Monday, April 12, 2010

The Main Thing or the Gimmicks?

I remember when major league baseball had a players strike a couple of decades ago. Baseball was in dire straights. Fan turned against both players and team owners. Some say that had Mark McGwire of the St. Louis Cardinals not closed in on and surpassed Roger Maris' single season home run record the nation would not have returned its interest to the supposed national pastime.

I think that was when owners and stadiums started to ramp up the entertainment value of what can be a slow sport. Jumbotrons became standard equipment in stadiums. Various contests and mini-shows filled the time between innings. At the stadium where I follow my favorite team, you can text messages that will show up for all the fans and God to see all around the infield. League officials assumed that if the entertaining add-ons were attractive enough, people would show up to games. That was the desired goal - get as many people as possible through the gates.

Now, closing out the first decade of a new millennium, the same rule has proven true that has governed baseball forever. People will follow a team that consistently wins. The goal is to win baseball games, playoffs, and World Series pennants. I am a fan of the St. Louis Cardinals. Across the state the Royals baseball club calls the Kansas City area home. Both teams do the same cheesy stuff between innings to entertain the fans - hot dog shoots, kiss-cams, guess the attendance, etc. One team packs their stadium on a regular basis. The other struggles to keep their stadium even half full. What's the difference? One team gets into the playoffs consistently and has ten World Series pennants in the outfield. That team doesn't depend on the attractive bait of entertainment draws. It depends on the main goal of baseball - winning games. Once that's in place, people will come.

It isn't much different in my world - the world of churches. Many, many churches and church leaders sweat and strain over the right combination of advertising, slick programming, entertainment value, and whatever will get people in the buildings. Not that there's anything wrong with this, but sometimes it can take the place of the main goal; connecting with the real Presence of a living, dynamic, life-transforming God. United Methodist pastor, author, and teacher Terry Teykl says, "While other churches are seeking more people, the Presence based church is seeking more of God." Such churches focus on the latter as the main thing, and, as a result, don't have to worry about the former.

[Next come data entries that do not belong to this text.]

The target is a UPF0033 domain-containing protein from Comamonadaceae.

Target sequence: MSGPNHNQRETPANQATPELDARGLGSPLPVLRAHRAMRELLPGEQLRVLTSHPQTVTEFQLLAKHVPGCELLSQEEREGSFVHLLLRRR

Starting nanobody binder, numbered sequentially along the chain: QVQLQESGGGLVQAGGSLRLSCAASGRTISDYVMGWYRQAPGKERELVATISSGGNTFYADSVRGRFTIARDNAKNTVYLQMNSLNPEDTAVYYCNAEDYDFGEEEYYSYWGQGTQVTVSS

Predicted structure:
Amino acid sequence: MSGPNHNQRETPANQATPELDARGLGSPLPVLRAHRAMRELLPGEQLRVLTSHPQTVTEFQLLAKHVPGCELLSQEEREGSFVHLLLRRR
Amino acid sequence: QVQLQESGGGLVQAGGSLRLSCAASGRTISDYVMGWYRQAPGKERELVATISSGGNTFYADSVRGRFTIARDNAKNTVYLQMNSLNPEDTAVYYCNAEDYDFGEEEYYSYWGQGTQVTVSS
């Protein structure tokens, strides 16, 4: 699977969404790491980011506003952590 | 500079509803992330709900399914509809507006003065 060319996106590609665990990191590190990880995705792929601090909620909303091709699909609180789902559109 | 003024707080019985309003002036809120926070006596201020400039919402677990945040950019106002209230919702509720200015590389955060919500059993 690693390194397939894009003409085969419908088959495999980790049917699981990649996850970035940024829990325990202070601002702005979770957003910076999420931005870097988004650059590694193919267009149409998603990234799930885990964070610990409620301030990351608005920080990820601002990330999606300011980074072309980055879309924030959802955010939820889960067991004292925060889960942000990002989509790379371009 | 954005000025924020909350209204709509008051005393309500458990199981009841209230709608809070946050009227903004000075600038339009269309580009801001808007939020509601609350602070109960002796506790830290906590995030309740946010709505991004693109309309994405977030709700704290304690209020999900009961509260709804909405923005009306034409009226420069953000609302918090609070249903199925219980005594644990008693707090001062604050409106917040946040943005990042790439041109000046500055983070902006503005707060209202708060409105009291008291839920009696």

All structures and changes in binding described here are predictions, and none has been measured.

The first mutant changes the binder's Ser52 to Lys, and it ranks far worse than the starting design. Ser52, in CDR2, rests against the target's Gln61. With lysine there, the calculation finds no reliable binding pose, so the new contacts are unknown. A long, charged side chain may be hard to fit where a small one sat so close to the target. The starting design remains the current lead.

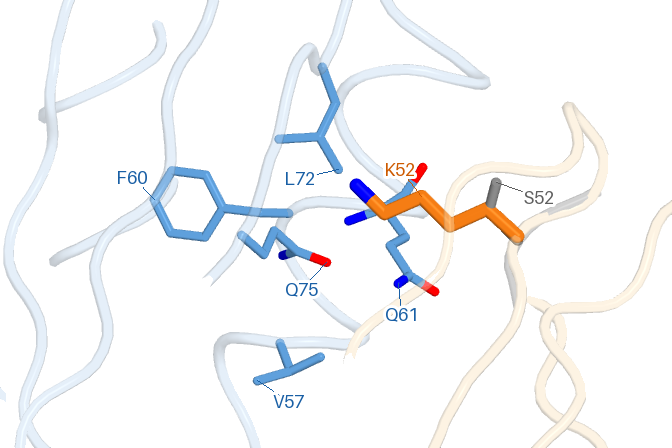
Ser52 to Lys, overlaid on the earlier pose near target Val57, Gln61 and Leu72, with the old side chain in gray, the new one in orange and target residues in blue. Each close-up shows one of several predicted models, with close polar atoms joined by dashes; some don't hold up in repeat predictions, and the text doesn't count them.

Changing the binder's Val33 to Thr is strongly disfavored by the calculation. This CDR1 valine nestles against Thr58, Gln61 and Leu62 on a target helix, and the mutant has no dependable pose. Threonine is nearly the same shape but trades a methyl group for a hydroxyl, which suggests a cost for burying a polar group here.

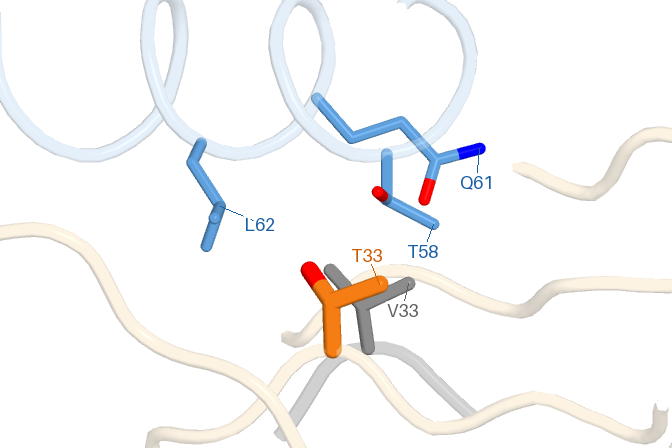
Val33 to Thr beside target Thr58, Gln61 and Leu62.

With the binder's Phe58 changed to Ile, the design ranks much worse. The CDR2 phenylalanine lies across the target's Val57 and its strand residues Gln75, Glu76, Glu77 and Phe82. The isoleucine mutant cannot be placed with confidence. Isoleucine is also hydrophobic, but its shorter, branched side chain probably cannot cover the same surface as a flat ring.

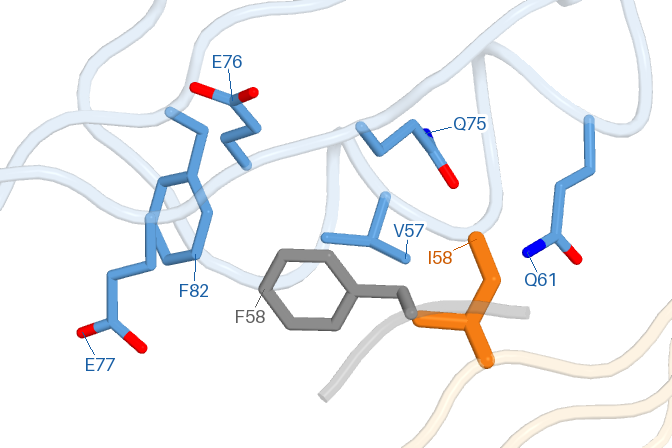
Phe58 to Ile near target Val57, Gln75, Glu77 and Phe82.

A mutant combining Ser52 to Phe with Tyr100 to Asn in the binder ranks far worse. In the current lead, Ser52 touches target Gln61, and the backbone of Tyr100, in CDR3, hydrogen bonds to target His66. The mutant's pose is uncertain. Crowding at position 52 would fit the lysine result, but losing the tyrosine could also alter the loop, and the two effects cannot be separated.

I'll see you around the next bend in the river.

Friday, April 9, 2010

In Defense of Shy People

In my childhood years, back in the Jurassic era, shyness was regarded as some kind of a character flaw or at least a social hurdle to be leaped. Role models, heroes, leaders, and popular people were obvious extroverts. We presumed that life was easier for them. For the rest of us, we would have the added challenge of overcoming our natural inclination to not assert ourselves. For example, I attended a very large high school where a person could become relatively unknown easily. As a conscious choice I went to a small college where I would have better mathematics odds to become more socially involved and to be a campus leader.

I have no doubt that for some people shyness is some kind of interpersonal pathology. For most introverts, however, who and what they are is not some dysfunctional characteristic that needs correcting. It is, in fact, a personality type. Personality types are neither innately good or innately bad; they just are. (See instruments such as the Myers-Briggs assessment, the DISC, etc.) Some of us are designed to draw energy in life from within rather than outside of us. It doesn't mean we don't like people, nor does it mean that we should not push ourselves outside of our comfort zone from time to time in order to be more gregarious. However, nor does it mean that something is wrong with us when we are quiet for an extended time or perfectly content with our own company. There are advantages and challenges to every personality type. Introverted people have the disadvantage of not having the natural comfort in groups of people which is the blessing of extroverted people. Yet introverted people tend to not be a approval-needy as some extroverts can be, and a few deeper relationships comes more naturally to them than they do to extroverts.

Still, in many groups, processes, and organizations, we tend to presume an extrovert's world. Take my world, for example - the world of weekly worship in a church. If, for whatever reason, a person chooses to attend a worship service for the very first time, he or she is likely to enter a world that seems, on the surface, to be an extroversion extravaganza. (It isn't, really; but it will seem that way to someone who is new.) People are greeting one another like they've known each other all their lives. Familiar faces beam at the sight of familiar faces. Conversations seem to be continuations of familiar topics, as people clump together in their regular, weekly, interpersonal groups. In contrast to this, in many churches, the "guest" gets a smile, a bulletin or handout, a "thank you for coming; here's your seat" and that's it. An extrovert might get past all this, and push her or his way into the life of the congregation. For an introvert, you might as well put Mt. Everest in front of him/her and say, "Climb it alone. Good luck."

Just something about which to think. I'll see you around the next bend in the river. Or I might just paddle for while by myself. Don't take it personally, extroverts.